[Opening INPUT MATERIAL section]

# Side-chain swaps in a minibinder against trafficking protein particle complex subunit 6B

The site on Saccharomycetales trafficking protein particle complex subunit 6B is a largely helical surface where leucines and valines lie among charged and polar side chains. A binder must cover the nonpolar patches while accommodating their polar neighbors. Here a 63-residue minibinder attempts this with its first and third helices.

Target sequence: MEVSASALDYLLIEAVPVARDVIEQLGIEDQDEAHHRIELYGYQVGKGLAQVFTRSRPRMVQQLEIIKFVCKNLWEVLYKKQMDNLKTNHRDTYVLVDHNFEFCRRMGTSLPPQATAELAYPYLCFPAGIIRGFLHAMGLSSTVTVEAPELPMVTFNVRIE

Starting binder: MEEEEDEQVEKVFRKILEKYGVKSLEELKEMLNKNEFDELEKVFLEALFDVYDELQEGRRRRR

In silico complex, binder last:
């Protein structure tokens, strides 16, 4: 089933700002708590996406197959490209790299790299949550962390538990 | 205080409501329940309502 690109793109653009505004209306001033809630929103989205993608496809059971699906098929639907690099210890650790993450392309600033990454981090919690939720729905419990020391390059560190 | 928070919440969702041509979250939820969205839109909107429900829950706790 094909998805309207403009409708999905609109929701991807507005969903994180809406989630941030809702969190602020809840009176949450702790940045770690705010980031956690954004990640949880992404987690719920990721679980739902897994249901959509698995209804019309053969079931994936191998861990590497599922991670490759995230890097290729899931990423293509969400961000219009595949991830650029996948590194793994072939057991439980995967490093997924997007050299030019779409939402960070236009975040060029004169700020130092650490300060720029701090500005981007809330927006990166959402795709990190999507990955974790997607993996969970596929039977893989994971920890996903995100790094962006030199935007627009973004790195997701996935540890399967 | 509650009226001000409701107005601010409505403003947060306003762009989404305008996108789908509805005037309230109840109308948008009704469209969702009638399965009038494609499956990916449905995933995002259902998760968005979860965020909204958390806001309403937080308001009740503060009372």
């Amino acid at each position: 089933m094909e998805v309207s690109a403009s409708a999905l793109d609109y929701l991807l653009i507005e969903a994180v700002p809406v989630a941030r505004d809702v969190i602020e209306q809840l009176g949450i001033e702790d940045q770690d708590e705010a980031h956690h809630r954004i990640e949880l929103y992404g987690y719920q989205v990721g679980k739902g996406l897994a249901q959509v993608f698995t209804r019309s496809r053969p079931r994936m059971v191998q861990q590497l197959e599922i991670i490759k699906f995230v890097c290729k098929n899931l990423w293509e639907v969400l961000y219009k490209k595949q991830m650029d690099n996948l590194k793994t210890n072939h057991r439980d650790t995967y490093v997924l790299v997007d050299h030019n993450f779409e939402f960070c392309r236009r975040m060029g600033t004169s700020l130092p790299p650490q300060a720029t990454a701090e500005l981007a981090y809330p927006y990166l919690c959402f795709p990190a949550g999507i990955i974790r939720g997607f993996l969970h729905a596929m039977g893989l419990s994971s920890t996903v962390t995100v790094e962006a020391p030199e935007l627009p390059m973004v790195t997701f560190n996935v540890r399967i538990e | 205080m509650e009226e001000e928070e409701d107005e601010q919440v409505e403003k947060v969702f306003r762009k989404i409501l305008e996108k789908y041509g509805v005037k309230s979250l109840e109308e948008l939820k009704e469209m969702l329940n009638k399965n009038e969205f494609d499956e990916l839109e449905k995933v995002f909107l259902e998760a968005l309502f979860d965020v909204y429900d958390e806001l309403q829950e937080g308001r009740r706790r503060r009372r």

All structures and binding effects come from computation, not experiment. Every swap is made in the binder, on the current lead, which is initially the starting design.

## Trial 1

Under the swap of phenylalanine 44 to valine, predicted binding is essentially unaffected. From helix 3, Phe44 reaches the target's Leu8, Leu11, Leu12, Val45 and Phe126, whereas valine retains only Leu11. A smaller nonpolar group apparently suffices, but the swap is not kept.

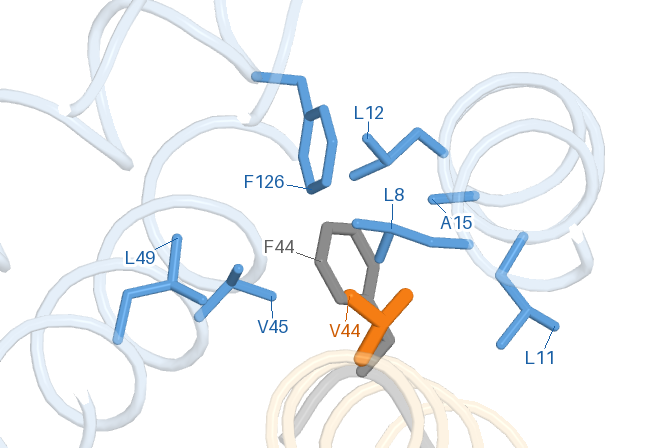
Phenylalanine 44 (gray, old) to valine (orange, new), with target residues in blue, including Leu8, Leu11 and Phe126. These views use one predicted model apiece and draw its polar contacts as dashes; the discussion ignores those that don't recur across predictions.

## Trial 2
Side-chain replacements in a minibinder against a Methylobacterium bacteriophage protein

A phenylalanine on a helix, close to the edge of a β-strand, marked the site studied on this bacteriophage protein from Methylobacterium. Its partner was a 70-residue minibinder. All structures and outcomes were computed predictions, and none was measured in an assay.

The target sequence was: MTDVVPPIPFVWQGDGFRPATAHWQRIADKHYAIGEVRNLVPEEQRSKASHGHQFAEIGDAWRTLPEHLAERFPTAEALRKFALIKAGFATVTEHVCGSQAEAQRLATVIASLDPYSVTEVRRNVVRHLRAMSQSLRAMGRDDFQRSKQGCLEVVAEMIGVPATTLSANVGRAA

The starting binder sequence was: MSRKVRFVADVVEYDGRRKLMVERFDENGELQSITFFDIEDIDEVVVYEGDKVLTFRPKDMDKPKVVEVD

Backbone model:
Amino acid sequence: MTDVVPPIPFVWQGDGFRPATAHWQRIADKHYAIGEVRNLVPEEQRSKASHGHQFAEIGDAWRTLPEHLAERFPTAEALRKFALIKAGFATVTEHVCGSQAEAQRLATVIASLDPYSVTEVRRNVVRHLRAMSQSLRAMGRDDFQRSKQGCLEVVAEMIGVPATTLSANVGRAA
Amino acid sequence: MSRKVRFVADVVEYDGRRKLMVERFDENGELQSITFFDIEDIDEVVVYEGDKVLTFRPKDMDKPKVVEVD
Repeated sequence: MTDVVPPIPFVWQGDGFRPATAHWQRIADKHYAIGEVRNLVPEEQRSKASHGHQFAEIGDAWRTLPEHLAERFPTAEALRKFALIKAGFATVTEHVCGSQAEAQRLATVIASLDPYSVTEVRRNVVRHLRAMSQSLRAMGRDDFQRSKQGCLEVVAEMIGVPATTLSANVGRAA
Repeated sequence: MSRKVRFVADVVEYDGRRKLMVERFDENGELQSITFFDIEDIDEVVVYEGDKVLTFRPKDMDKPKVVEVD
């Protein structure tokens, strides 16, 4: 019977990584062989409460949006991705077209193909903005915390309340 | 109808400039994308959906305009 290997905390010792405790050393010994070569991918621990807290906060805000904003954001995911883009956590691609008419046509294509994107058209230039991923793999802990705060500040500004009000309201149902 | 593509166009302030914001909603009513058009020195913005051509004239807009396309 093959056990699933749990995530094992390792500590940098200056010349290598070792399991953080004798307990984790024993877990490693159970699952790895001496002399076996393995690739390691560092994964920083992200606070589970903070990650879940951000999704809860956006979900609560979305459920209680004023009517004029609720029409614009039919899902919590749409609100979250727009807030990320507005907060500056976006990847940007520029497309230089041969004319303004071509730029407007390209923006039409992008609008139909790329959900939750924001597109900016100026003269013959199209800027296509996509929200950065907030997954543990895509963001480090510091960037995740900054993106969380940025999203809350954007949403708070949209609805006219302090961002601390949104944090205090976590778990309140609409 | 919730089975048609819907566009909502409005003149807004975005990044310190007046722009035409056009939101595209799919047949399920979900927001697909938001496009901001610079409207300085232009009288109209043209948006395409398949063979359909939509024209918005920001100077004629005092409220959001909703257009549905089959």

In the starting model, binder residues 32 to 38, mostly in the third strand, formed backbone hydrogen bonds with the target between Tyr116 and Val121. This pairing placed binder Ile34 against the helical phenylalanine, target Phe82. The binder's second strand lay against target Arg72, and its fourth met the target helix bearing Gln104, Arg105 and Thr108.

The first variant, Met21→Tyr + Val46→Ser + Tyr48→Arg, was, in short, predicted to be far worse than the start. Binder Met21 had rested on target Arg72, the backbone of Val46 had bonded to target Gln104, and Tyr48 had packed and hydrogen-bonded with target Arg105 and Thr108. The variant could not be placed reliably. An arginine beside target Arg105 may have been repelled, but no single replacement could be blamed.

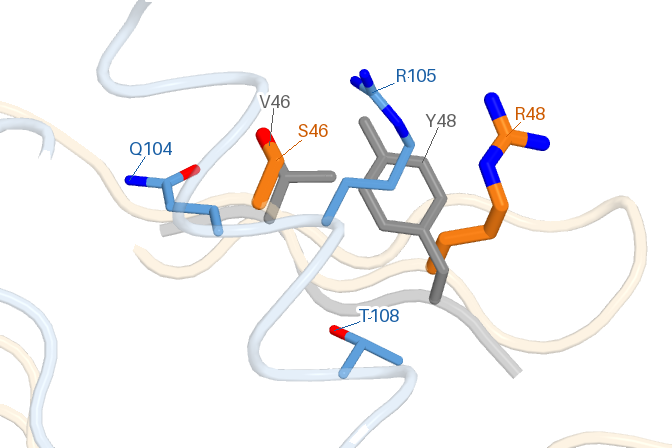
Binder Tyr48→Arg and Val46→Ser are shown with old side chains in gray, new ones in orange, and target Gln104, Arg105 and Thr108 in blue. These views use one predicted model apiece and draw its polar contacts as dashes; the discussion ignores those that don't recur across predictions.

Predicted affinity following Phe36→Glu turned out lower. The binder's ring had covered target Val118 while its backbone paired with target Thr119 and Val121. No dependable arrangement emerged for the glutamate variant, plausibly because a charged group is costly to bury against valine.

[Closing INPUT MATERIAL section]
[Opening INPUT MATERIAL section]

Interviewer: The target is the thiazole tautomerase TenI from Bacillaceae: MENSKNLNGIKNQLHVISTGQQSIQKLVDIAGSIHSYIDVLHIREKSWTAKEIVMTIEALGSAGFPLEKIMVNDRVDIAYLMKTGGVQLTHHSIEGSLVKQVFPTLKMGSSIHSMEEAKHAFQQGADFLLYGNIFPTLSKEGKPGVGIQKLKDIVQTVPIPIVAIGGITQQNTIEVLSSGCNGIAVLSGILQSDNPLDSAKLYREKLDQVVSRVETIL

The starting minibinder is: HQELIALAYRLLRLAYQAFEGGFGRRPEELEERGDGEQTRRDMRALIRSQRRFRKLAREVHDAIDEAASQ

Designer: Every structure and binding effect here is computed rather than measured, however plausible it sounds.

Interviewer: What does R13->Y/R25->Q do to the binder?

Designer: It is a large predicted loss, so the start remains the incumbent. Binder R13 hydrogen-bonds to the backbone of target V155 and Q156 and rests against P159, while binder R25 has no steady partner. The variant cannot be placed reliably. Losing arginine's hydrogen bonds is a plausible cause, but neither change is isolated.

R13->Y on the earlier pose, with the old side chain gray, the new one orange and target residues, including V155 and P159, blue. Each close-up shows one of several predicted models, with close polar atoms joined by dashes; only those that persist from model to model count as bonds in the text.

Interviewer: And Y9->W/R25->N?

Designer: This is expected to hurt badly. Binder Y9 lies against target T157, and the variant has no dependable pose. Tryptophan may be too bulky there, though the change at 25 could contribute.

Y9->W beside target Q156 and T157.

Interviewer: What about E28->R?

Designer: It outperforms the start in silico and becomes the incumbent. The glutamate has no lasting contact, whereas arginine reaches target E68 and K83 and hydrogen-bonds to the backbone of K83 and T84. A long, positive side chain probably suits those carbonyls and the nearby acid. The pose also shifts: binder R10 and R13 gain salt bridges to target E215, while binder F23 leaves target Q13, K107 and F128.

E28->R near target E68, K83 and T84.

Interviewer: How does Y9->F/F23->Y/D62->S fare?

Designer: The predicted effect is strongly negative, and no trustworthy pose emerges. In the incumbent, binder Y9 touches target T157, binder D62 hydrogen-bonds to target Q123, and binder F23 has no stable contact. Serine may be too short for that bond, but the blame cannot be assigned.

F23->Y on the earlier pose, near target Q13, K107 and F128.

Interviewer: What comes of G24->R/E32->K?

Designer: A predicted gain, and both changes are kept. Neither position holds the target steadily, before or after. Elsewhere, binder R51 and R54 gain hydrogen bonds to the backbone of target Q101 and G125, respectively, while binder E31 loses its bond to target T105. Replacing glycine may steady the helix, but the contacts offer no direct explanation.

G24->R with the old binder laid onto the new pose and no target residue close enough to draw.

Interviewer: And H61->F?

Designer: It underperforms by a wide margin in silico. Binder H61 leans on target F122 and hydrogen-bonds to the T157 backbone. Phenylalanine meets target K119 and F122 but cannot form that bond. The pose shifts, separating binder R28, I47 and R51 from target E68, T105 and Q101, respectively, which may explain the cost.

[Closing INPUT MATERIAL section]

WHAT TO DO =>
Count every line in the records that holds "earlier" and give that count by itself.

COMPLETED TASK =>
2